If we want to order the provinces from high to low, we can do that by giving the x argument: reorder(Region, +Population). This indicates that we want the regions from high to low based on the population variables. The +Population means from high to low, but we could’ve also ordered from low to high by using -Population. If we use reorder(Region, +Population), it will look like this:

ggplot(data = Netherlands, aes(x = reorder(Region, +Population), y = Population, fill = Region)) +
  geom_bar(stat = "identity") + 
  coord_flip() + 
  scale_y_continuous(labels = comma)

11.2.5 Themes

Within ggplot, we can choose several themes. For example, we can use the default theme with a gray grid background, but we can also choose other options. To add a theme, you can simply add another theme layer with the + sign.

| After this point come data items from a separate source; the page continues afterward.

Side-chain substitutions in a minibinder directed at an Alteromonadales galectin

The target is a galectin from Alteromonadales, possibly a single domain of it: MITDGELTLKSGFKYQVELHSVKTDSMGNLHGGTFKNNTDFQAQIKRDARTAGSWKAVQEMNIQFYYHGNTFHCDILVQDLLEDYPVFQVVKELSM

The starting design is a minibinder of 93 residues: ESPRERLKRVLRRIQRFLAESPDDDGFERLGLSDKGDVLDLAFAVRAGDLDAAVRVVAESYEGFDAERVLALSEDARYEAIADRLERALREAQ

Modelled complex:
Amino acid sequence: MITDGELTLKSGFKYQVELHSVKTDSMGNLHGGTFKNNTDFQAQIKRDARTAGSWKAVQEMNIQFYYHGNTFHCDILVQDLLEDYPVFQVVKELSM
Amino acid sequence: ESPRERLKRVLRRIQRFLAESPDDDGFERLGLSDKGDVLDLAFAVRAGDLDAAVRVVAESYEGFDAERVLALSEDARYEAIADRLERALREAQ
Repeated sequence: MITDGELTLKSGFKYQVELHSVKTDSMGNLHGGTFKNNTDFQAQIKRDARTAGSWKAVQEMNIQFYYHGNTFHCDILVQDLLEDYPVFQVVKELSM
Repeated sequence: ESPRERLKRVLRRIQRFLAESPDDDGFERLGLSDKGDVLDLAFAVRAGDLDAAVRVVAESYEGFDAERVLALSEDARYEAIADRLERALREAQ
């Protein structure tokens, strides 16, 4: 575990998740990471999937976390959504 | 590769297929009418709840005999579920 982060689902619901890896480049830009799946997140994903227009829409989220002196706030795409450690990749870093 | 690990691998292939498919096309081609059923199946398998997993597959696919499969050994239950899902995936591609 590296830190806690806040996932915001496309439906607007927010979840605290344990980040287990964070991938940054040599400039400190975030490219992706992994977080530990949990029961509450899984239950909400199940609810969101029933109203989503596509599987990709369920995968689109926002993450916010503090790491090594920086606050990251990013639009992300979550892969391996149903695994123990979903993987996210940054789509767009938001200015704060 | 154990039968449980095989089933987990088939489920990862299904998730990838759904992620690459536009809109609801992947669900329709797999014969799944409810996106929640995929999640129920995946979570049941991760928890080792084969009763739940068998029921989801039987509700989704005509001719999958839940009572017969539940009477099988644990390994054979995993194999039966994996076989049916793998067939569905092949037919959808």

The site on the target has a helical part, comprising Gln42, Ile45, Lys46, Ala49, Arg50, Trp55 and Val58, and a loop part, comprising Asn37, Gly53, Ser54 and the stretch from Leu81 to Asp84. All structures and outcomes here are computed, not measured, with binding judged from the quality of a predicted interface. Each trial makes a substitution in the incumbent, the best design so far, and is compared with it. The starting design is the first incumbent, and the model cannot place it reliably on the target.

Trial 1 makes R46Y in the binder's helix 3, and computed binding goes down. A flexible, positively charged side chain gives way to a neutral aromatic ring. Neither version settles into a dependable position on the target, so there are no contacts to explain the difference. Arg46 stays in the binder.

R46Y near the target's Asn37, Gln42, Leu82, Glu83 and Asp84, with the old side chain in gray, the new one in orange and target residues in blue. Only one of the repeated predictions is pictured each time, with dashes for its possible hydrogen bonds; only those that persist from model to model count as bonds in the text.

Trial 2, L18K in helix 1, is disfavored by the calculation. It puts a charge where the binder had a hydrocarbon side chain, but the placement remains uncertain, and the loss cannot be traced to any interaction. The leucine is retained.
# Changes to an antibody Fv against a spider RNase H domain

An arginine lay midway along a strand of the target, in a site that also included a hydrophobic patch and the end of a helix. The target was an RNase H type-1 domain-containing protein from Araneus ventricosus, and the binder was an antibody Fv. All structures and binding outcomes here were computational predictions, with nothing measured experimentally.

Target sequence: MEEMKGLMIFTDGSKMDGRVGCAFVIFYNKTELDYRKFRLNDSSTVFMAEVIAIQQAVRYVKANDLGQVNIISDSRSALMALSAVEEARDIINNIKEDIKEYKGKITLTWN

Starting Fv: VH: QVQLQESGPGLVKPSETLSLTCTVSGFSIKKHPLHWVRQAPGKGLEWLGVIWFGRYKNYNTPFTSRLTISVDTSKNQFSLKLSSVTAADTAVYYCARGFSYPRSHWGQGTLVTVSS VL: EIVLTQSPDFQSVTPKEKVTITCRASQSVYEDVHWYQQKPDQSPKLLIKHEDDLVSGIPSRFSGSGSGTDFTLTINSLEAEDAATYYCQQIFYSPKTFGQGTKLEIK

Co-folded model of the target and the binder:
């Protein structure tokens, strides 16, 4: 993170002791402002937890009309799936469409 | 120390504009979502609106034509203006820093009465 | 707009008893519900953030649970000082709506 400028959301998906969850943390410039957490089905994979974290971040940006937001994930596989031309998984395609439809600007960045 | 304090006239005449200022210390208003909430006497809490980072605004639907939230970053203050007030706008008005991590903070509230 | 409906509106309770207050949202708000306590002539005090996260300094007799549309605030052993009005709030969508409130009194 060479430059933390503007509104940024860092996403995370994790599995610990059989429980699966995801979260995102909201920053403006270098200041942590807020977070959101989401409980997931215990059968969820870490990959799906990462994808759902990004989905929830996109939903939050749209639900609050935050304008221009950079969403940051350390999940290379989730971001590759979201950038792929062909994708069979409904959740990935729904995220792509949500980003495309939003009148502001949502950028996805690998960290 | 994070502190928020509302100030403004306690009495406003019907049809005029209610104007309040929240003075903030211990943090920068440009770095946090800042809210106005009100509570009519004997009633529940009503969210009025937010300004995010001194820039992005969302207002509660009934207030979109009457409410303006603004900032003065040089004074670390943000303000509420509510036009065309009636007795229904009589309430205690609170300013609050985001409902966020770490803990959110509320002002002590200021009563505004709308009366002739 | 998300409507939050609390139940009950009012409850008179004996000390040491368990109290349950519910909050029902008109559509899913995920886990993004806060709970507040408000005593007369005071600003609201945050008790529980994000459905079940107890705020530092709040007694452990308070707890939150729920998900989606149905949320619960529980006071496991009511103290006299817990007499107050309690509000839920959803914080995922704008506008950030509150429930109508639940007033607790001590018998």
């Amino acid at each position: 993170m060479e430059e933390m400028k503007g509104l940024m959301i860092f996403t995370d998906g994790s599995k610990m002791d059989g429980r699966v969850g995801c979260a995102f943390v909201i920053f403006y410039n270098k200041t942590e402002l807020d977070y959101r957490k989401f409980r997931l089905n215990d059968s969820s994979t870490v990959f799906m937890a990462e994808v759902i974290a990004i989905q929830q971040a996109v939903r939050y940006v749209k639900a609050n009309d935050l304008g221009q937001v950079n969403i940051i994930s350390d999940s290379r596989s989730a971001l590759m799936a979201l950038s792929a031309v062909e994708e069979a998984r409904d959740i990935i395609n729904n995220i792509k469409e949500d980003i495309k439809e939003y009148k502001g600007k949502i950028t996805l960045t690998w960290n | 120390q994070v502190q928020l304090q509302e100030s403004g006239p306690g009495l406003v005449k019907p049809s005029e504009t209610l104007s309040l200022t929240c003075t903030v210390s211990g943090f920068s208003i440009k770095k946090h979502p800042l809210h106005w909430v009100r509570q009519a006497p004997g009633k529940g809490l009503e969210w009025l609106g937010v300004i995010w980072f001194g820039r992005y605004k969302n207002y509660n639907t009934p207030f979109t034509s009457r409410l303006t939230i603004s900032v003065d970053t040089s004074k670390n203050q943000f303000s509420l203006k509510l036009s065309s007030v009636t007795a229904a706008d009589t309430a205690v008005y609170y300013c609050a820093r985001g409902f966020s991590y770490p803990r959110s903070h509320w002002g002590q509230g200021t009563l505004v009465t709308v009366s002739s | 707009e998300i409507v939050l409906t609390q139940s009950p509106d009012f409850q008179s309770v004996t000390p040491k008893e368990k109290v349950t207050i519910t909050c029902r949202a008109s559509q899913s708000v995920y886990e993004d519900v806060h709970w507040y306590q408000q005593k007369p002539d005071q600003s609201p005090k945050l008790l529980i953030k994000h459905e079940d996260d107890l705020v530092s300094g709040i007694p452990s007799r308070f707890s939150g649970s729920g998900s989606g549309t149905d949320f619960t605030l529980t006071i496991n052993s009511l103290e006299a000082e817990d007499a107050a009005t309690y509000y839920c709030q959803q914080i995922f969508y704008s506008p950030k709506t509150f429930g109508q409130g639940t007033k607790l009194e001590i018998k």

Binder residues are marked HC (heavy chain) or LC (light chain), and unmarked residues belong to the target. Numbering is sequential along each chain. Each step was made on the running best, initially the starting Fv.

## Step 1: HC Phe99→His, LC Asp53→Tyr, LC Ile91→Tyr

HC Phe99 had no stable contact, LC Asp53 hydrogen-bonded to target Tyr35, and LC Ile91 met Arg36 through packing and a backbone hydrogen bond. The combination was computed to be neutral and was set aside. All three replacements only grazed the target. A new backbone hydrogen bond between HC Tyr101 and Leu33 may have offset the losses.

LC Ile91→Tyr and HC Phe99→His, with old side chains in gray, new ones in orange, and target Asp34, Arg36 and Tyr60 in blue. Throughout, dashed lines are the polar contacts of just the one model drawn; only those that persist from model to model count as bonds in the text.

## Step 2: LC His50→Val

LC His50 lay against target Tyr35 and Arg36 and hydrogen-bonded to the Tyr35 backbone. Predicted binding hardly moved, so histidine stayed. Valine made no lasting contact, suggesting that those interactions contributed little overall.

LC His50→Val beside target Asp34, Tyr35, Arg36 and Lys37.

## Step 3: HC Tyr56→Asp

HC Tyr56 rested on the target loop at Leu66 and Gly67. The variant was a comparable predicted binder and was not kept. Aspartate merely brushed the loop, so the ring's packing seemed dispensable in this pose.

For example, if we don’t want a gray background, we can use theme_classic(). If we use theme_classic() for the previous example, it will look like this:

ggplot(data = Netherlands, aes(x = reorder(Region, +Population), y = Population, fill = Region)) +
  geom_bar(stat = "identity") + 
  coord_flip() + 
  scale_y_continuous(labels = comma) +
  theme_classic()

Now we have a white background instead of a gray one.

Besides theme_bw(), there are also other themes we can choose from such as theme_minimal(), theme_classic(), theme_gray() and theme_light(). You should try out different themes and choose the one that fits your style and visualization.